Alors, ils admiraient ensemble la profusion terrestre. Plus ils réfléchissaient, plus le miracle de ces formes variées à l’infini, qui semblaient répondre à un ordre secret, leur paraissait époustouflant et mystérieux. Mais ce n’était plus le mystère qu’on leur avait appris à vénérer dans leur enfance, c’était plus étrange, plus vertigineux aussi que la pensée divine à l’œuvre en chaque chose. Tout ce qu’ils voyaient était mû par une mécanique interne, avec ses causes et ses conséquences, qui créaient d’autres causes et d’autres conséquences, et ainsi de suite, comme la science le montrait, sans pouvoir l’expliquer ; un monde avec ses propres règles, des règles presque chimiques, aussi logiques que l’eau qui se change en vapeur quand elle bout, que l’objet qui tombe à terre quand on le lâche, un ordre autonome ayant trait à la présence d’espèces, de plantes protéiformes, quelque chose qui vivait seul, de lui-même, soumis à des influences incessantes. Sauf qu’eux en ignoraient les modalités, et parfois ils se demandaient combien d’années avaient été nécessaires pour que les ancêtres de Prosp se réveillent un jour amputés d’ailes capables de les faire voler.
 

Le désert, croyait-il, devait ressembler à la mer ; ce vide, ou ce lieu plein d’une matière qui n’était pas faite pour l’homme, cet espace qui se fichait complètement que l’homme s’y trouve à l’aise ou pas le transperçait. Au sens propre puisqu’une sorte de flèche s’enfonçait en lui, comme elle l’aurait fait avec un ballon, dégonflant sa peau, la laissant tomber au sol, pauvre chose devenue tout à coup inutile.
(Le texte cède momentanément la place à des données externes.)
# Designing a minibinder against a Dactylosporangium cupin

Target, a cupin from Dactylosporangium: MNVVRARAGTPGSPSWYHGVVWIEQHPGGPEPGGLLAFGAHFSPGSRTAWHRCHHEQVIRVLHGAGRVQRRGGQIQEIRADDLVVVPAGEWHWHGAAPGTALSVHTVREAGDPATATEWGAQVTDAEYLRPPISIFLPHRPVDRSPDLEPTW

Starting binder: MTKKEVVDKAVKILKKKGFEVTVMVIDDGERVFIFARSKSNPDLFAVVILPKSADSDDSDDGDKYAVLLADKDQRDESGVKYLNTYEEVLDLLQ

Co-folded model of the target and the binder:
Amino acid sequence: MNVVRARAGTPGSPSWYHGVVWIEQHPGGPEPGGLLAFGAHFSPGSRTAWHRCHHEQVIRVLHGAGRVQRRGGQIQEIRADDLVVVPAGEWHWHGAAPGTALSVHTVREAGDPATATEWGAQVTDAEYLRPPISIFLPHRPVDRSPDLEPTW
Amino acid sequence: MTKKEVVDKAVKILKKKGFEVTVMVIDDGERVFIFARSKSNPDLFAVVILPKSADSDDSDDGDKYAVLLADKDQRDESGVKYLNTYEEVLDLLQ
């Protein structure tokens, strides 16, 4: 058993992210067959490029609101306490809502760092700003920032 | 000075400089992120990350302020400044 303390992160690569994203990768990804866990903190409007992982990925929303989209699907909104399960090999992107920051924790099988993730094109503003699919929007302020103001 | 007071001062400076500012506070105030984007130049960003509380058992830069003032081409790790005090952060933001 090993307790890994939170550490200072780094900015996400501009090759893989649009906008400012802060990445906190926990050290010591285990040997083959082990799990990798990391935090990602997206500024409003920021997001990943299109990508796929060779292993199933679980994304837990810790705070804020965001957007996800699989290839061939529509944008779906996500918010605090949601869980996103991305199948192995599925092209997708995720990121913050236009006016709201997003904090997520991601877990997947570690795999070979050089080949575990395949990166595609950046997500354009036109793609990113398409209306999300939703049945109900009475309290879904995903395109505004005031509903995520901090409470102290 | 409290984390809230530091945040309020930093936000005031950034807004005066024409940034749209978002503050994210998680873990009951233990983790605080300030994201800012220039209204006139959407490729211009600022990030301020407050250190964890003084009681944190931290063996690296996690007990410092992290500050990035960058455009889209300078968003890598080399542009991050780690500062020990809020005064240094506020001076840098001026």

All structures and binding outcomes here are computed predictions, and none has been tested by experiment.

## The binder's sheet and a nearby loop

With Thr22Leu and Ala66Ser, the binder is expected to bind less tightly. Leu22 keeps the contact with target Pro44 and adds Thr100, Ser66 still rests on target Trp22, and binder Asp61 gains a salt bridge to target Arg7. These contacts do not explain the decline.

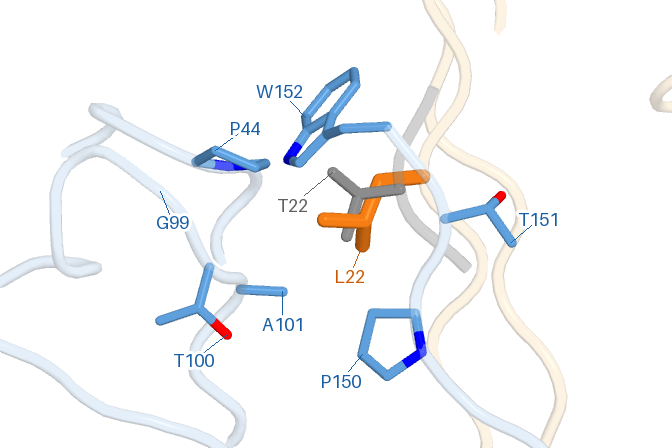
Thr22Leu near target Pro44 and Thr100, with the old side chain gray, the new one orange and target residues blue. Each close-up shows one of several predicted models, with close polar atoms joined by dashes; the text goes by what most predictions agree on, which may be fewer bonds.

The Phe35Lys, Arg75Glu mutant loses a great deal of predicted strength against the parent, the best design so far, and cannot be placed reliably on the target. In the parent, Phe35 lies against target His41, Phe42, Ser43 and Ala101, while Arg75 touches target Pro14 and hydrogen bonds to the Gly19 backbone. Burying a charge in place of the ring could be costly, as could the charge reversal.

À cet instant, il se sentait plus léger qu’un pollen, insignifiant et absolu en même temps. Il savait qu’il appartenait à cet univers à l’instar du caillou à droite de sa chaussure qu’il n’aurait pu différencier d’un autre à trois mètres ; de la vague au loin, qu’il était certain de voir se reformer ailleurs, alors qu’il s’agissait sans doute d’une tout autre vague ; ou du brin d’herbe sur la colline, qui se confondait avec les autres brins d’herbe et pourtant était sans doute unique. Soudain, l’être humain n’avait plus d’importance dans ce monde qui respirait seul, de lui-même, de cet univers indifférent à sa présence, qui existait avant qu’un être humain ne le regarde et qui continuerait après. Ni plus ni moins important qu’un copeau parmi des milliards de copeaux, il n’était plus rien, plus rien qui eût un nom, une corpulence, une odeur, des habitudes, des goûts, une individualité changeante. Et bizarrement il se sentait plus libre, rassuré d’être identique à la vague, de tenir compagnie à la mouche qui volait sur le sable noir, plus fort de discuter, infime, modeste et égal à toutes choses, avec cet univers infini qui ne lui répondait pas.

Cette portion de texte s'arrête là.